Directions:
Find the line with "## Along the two contact helices" in the entries below. Repeat it, every following line, and the line with "R43T, with the", exactly and with nothing added.

Items from a dataset
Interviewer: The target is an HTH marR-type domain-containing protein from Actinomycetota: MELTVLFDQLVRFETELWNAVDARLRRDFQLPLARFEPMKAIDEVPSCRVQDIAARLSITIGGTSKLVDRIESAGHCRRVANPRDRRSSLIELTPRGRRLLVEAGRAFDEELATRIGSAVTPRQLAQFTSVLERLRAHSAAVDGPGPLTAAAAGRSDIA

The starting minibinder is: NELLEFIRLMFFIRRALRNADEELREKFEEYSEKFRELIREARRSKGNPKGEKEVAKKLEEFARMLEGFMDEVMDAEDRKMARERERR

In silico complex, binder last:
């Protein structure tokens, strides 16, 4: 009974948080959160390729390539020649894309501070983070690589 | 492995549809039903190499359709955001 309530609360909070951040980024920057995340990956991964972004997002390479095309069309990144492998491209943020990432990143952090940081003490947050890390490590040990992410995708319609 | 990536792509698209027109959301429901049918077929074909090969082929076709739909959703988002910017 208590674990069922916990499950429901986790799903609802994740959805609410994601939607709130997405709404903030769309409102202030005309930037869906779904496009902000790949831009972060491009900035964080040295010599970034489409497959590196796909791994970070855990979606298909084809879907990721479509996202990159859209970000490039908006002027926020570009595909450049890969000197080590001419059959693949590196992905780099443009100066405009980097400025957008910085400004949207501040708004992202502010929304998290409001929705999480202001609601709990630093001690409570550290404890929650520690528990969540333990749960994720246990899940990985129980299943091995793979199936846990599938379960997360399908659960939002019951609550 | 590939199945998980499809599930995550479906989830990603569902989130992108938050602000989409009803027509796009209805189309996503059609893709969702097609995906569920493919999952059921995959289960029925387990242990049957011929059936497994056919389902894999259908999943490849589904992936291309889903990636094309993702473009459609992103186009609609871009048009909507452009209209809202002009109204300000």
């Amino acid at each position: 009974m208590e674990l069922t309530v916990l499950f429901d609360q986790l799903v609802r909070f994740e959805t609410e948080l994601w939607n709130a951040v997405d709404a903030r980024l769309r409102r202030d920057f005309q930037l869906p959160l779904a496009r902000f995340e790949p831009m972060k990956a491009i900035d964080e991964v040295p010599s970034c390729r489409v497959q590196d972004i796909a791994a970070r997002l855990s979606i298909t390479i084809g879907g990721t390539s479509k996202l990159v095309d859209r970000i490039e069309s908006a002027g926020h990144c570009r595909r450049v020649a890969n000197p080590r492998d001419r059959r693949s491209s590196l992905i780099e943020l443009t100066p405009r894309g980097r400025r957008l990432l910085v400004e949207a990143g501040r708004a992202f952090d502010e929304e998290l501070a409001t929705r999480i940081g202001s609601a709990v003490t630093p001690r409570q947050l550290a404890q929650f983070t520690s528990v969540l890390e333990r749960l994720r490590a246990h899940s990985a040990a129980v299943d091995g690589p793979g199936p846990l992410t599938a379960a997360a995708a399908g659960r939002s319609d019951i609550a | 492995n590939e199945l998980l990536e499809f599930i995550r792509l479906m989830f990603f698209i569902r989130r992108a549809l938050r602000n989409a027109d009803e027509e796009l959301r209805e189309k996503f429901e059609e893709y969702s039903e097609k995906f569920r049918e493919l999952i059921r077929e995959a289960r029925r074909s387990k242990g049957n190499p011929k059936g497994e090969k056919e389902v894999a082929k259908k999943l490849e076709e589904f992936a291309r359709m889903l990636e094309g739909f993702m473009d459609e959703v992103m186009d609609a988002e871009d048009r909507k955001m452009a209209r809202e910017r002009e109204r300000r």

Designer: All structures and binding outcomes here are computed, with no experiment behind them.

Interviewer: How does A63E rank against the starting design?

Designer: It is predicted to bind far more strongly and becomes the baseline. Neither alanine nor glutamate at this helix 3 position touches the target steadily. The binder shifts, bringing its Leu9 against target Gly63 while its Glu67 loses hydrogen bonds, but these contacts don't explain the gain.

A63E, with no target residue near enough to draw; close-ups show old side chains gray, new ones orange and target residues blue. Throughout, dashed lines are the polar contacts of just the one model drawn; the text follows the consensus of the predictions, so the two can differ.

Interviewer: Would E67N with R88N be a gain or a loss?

* * *

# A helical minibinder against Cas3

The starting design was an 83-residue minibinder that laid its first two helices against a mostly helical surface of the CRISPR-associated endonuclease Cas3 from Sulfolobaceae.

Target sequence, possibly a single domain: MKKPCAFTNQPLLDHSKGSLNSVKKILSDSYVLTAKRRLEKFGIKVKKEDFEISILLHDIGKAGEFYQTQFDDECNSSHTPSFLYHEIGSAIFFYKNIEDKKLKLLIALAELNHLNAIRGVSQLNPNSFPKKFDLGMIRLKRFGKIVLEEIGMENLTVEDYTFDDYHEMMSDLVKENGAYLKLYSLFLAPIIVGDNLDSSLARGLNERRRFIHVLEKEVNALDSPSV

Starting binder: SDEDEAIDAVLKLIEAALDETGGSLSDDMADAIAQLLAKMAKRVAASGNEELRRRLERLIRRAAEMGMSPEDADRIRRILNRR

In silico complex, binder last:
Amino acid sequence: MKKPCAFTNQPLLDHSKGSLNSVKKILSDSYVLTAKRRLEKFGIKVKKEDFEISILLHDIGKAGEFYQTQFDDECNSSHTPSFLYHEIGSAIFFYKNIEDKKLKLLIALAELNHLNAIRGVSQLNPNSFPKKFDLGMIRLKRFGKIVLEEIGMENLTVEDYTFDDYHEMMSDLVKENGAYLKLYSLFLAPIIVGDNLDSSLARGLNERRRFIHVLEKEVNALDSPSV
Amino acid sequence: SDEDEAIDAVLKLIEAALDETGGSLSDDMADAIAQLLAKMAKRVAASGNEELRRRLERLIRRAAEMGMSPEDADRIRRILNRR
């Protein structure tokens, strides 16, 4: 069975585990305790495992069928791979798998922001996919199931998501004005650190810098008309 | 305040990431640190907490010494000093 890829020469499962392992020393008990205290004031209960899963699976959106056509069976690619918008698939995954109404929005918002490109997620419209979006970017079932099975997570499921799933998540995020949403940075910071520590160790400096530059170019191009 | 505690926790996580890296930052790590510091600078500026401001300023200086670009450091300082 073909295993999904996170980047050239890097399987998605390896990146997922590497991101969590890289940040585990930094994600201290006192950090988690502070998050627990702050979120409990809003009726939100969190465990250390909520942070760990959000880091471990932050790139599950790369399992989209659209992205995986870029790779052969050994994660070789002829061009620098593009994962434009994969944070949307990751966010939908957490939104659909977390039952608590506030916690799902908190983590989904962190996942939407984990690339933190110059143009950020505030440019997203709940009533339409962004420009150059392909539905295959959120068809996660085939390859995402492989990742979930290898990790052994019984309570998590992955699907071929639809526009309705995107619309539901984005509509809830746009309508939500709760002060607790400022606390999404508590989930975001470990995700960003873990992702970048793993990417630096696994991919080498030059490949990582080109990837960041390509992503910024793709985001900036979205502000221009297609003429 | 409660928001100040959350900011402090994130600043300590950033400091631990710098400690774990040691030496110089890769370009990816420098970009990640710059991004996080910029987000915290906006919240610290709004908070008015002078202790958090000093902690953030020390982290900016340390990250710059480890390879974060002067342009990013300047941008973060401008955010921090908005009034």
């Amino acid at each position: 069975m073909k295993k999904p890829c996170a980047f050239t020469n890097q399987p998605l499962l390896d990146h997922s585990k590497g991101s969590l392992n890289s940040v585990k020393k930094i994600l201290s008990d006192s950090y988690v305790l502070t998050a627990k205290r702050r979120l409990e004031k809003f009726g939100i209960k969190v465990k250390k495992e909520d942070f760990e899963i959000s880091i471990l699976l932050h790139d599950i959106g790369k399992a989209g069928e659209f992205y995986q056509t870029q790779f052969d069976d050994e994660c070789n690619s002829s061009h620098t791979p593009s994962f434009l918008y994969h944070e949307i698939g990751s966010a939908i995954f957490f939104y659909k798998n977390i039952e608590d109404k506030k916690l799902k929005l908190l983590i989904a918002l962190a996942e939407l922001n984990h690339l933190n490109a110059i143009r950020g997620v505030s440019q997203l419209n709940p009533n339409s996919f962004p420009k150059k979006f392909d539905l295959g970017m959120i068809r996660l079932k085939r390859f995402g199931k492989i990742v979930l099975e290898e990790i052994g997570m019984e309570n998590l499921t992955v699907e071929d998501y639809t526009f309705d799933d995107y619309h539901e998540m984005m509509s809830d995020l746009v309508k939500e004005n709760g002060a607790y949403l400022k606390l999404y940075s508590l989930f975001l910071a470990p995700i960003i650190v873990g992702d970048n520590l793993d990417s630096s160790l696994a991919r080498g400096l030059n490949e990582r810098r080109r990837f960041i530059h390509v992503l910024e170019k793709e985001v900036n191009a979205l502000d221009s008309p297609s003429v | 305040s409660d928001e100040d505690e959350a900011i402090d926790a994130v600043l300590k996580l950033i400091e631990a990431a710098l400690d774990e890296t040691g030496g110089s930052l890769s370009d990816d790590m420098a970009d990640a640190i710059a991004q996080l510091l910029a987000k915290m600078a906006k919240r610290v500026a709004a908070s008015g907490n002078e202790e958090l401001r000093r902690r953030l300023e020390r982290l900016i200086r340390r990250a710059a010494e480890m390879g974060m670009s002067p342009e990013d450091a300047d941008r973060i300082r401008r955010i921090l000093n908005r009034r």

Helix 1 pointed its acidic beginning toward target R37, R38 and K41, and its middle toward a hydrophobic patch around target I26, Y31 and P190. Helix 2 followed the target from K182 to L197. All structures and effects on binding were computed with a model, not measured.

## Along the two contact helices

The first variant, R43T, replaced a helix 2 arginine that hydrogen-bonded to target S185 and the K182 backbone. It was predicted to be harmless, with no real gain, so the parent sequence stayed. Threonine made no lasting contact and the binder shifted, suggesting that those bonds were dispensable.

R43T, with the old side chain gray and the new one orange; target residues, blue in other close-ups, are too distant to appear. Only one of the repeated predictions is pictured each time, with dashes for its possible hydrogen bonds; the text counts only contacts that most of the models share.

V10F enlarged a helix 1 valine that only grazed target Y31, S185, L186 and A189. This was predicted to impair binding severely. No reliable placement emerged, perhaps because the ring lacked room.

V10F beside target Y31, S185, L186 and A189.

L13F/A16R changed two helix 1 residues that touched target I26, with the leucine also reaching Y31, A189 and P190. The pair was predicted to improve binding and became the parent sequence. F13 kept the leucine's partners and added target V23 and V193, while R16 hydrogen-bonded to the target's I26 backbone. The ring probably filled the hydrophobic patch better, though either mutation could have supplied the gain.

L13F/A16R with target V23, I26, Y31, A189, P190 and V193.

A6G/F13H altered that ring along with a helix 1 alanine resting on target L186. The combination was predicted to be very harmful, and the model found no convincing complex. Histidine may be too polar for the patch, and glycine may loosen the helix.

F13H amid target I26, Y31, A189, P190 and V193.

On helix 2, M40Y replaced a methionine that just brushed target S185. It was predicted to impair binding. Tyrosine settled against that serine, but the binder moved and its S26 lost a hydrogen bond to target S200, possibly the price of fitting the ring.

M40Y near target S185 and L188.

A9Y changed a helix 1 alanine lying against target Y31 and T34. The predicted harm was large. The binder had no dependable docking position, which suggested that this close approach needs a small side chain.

Response to the task:
## Along the two contact helices

The first variant, R43T, replaced a helix 2 arginine that hydrogen-bonded to target S185 and the K182 backbone. It was predicted to be harmless, with no real gain, so the parent sequence stayed. Threonine made no lasting contact and the binder shifted, suggesting that those bonds were dispensable.

R43T, with the old side chain gray and the new one orange; target residues, blue in other close-ups, are too distant to appear. Only one of the repeated predictions is pictured each time, with dashes for its possible hydrogen bonds; the text counts only contacts that most of the models share.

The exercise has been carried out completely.